Her glass was empty. She didn’t remember drinking its contents. On her way back to the kitchen for a refill she pulled aside the curtain again. The car was there. The arm was gone.
She looked up and down the street. It was deserted but for more parked cars and a pair of half-grown boys walking along the far sidewalk in football uniforms, cleats dangling from around their necks. She peered again at the car. She could see down to the cushion on the driver’s seat and it was empty. The glass in her hand creaked from the tension of her grip.
The door buzzer rasped.
She dropped the glass. It bounced once on the padded carpet and rolled under the telephone stand.

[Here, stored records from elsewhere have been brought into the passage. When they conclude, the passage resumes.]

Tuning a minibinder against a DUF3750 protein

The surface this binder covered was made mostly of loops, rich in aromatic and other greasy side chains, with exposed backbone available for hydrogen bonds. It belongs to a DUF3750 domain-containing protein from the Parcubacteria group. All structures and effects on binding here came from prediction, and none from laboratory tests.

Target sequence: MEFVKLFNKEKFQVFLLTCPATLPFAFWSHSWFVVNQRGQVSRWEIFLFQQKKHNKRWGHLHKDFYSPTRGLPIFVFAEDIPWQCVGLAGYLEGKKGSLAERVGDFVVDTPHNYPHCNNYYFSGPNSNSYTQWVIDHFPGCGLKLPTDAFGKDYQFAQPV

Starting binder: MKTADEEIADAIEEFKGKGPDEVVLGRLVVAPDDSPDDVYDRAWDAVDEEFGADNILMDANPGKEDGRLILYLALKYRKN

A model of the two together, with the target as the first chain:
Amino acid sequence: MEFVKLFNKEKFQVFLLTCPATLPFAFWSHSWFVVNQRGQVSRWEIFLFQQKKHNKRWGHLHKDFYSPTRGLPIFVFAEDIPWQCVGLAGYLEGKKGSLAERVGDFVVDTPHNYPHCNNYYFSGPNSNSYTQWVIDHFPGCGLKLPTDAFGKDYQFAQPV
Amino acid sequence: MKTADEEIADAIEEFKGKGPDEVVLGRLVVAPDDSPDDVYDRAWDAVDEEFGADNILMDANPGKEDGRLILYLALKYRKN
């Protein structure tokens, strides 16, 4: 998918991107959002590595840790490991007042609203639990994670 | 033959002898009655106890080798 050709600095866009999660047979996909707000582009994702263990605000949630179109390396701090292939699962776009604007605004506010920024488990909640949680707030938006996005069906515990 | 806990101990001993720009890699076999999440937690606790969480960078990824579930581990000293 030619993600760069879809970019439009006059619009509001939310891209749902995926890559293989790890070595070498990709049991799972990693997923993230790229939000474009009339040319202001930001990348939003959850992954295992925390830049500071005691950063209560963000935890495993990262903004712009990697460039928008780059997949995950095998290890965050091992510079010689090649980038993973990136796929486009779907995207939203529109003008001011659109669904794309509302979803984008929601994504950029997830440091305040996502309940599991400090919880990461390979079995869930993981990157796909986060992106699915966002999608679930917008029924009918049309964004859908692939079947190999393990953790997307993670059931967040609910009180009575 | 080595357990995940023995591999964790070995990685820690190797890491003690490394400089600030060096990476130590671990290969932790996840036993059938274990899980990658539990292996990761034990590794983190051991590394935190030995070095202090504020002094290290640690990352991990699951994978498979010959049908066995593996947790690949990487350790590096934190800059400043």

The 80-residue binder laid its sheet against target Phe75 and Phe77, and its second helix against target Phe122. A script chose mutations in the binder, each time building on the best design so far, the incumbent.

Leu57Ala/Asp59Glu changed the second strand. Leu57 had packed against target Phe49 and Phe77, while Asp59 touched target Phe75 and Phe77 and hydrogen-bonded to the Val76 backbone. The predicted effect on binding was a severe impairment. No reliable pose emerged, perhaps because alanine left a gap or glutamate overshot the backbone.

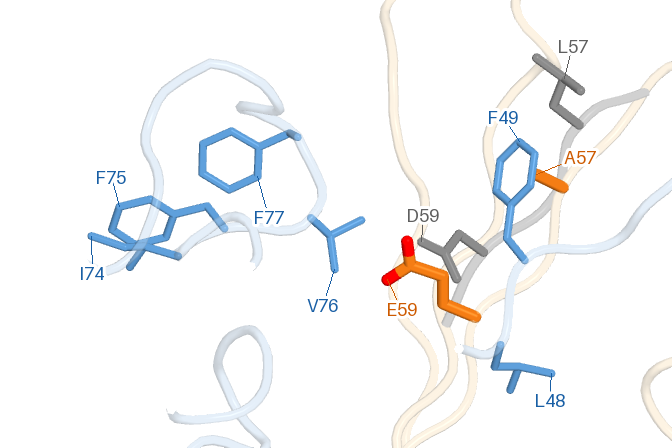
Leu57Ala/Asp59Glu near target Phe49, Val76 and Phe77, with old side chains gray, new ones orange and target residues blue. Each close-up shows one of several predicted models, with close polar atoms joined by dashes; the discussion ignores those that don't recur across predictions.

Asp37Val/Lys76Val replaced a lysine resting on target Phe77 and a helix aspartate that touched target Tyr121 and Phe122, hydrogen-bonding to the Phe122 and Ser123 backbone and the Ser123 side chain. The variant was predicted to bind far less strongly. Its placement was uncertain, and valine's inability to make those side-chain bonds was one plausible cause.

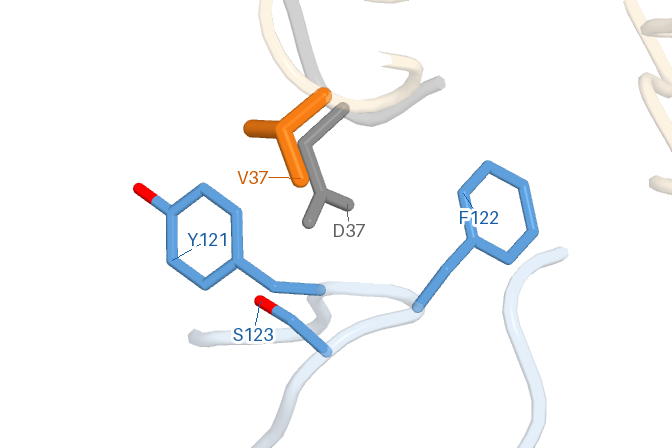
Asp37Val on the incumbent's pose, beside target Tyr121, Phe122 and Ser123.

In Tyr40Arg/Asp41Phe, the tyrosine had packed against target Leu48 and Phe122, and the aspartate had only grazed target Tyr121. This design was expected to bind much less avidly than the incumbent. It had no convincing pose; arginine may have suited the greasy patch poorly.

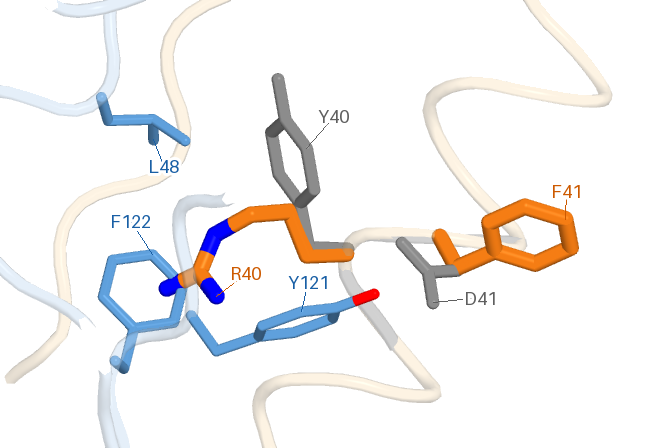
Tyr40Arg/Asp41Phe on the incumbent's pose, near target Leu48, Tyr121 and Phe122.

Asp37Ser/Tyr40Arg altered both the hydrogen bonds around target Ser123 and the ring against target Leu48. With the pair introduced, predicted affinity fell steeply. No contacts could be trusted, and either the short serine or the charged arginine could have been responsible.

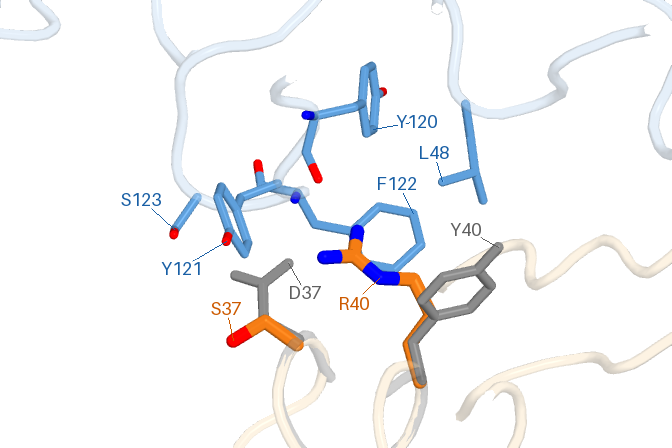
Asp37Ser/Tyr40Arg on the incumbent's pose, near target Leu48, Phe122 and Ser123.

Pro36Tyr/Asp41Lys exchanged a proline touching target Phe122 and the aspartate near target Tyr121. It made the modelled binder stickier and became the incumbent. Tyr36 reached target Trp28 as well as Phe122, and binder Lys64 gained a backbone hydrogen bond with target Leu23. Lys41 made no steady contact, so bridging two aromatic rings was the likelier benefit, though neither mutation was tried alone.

For a blind moment her eyes searched the apartment for other ways out and lighted on the window. But it was a two-story drop and she was weak from not eating, her appetite spoiled by constant fear. The fall would kill her.
The buzzer sounded again. It ha
d the odd effect of rearranging her senses. She clawed at the stubborn drawer in the telephone stand, breaking a nail before it came out with a squawk. She took out the .25 semiautomatic pistol.

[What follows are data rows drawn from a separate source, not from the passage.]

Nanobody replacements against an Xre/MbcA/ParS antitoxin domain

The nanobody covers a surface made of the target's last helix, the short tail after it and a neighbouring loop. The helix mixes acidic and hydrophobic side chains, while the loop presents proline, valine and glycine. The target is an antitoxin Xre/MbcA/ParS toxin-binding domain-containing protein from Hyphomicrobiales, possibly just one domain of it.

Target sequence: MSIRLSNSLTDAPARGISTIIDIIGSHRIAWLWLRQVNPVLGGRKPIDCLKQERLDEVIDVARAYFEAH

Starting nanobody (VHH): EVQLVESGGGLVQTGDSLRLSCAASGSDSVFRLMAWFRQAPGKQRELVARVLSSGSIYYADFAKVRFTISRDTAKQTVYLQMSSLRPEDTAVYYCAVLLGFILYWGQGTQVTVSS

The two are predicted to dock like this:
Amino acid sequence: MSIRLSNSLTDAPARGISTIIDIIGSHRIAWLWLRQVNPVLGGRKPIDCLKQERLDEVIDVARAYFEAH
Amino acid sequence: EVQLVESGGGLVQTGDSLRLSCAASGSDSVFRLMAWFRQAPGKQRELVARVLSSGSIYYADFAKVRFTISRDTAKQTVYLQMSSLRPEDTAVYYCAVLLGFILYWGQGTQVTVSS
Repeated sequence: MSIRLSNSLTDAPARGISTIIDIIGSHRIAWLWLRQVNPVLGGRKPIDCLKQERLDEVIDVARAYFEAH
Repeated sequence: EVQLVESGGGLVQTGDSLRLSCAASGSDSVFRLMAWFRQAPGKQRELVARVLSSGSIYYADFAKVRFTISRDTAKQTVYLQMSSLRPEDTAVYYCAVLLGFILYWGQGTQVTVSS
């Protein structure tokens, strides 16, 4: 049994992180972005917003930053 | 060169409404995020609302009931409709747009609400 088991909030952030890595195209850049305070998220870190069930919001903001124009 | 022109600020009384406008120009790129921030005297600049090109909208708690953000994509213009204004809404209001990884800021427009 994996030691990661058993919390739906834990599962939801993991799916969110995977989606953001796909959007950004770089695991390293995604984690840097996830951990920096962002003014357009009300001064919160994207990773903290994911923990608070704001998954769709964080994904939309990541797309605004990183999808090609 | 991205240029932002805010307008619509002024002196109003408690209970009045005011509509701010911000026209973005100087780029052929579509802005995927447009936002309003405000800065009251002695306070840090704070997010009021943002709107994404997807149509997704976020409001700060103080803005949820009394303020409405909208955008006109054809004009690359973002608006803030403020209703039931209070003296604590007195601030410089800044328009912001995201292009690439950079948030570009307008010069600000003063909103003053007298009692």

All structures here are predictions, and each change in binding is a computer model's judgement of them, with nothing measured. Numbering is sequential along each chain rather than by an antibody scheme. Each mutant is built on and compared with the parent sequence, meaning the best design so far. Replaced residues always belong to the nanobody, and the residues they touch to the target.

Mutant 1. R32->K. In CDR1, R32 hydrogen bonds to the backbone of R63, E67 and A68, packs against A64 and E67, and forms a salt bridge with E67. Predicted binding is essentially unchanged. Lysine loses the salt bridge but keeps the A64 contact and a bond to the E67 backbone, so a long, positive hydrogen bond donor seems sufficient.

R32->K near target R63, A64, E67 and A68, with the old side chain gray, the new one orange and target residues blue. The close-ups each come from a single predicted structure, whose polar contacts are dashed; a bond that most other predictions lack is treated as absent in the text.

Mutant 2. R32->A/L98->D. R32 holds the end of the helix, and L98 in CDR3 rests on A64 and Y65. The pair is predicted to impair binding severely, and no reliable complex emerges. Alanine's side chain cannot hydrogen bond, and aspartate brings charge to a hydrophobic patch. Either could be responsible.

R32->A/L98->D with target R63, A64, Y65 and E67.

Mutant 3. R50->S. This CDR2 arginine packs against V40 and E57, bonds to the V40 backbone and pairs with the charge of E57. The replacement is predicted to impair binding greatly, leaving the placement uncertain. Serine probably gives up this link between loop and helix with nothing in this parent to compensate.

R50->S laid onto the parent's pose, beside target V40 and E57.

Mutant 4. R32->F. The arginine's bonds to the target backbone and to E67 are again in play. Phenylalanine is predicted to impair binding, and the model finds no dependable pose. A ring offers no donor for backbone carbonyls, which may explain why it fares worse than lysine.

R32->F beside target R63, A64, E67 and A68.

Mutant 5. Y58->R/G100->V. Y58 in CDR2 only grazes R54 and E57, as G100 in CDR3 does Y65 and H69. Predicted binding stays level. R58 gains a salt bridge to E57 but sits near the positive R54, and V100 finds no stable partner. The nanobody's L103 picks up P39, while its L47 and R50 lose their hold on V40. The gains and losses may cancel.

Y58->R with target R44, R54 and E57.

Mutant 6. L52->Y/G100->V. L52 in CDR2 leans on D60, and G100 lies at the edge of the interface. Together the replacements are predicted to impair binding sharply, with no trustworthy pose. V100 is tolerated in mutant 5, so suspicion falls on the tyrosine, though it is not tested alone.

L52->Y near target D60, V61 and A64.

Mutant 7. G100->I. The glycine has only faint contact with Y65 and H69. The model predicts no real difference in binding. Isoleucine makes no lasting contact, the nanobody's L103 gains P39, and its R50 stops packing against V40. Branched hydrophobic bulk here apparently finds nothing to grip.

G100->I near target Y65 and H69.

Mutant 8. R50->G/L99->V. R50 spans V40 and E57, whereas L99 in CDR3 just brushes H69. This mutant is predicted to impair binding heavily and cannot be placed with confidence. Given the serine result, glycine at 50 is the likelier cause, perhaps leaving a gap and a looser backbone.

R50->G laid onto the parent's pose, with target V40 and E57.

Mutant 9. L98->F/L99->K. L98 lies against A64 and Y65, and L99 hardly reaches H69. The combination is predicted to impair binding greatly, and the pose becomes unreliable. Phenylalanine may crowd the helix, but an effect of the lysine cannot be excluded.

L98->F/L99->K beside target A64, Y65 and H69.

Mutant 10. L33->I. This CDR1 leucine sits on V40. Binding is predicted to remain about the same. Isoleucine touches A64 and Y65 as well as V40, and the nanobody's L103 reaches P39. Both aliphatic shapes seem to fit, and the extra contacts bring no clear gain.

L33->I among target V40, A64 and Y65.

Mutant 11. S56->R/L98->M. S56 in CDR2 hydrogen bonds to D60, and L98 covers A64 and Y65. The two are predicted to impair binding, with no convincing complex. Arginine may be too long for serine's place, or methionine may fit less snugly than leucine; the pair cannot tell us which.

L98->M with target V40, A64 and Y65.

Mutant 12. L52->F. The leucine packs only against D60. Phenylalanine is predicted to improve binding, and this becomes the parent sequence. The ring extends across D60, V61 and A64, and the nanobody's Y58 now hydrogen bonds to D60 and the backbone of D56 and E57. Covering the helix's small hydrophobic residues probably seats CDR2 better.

She had purchased it in a Grand Avenue pawnshop after the apartment had been broken into. The black man behind the counter had barely glanced at the false signature on the State of Michigan paperwork, then showed her how to load and operate the small square gun.
She jacked a cartridge into the chamber the way he had demonstrated and approached the door. She was conscious of her ankles shaking, but the hand holding the weapon was strangely steady.
The buzzer was going off a third time when she released the lock and stepped back, calling for her visitor to enter. She almost shrieked the welcome. The door opened. She squeezed the trigger at waist level.
Then the door was open wide and a body was charging through it and a hand closed on hers and wrenched the gun from her grasp, nearly taking her finger with it before the trigger guard pulled free. She screamed and kicked and a heavy backhand came swooping around in deceptive slow motion and a light exploded in the side of her head. Her knees lost their tension and she fell hard on her back on the floor.
The details of the room and of her attacker turned viscous then. She blinked her eyes to clear them, and as the edges sharpened she lay looking up the incredible length of a man in a checked sport coat, at tired features near the ceiling and a sharp widow’s peak. He examined the small pistol disgustedly before flinging it onto the sofa.
“Next time remember to take off the safety.”
“Mr. Macklin.” She lay unmoving. “I thought—”
“Yeah. No wonder he had no trouble following you. I could’ve done it on foot.”
“That silver car is yours?”
“I got tired of looking for him. If you’re right about him, he’ll come here sooner or later.”
Still, she made no move to rise. He got the hint then, and with an expression of exasperation he bent over her and extended a hand. She took it and he pulled her up, supporting her back with the other. When she was on her feet, she fell against him and held on for a moment before they separated. He was harder than he looked, with little of the middle-aged softness she had expected.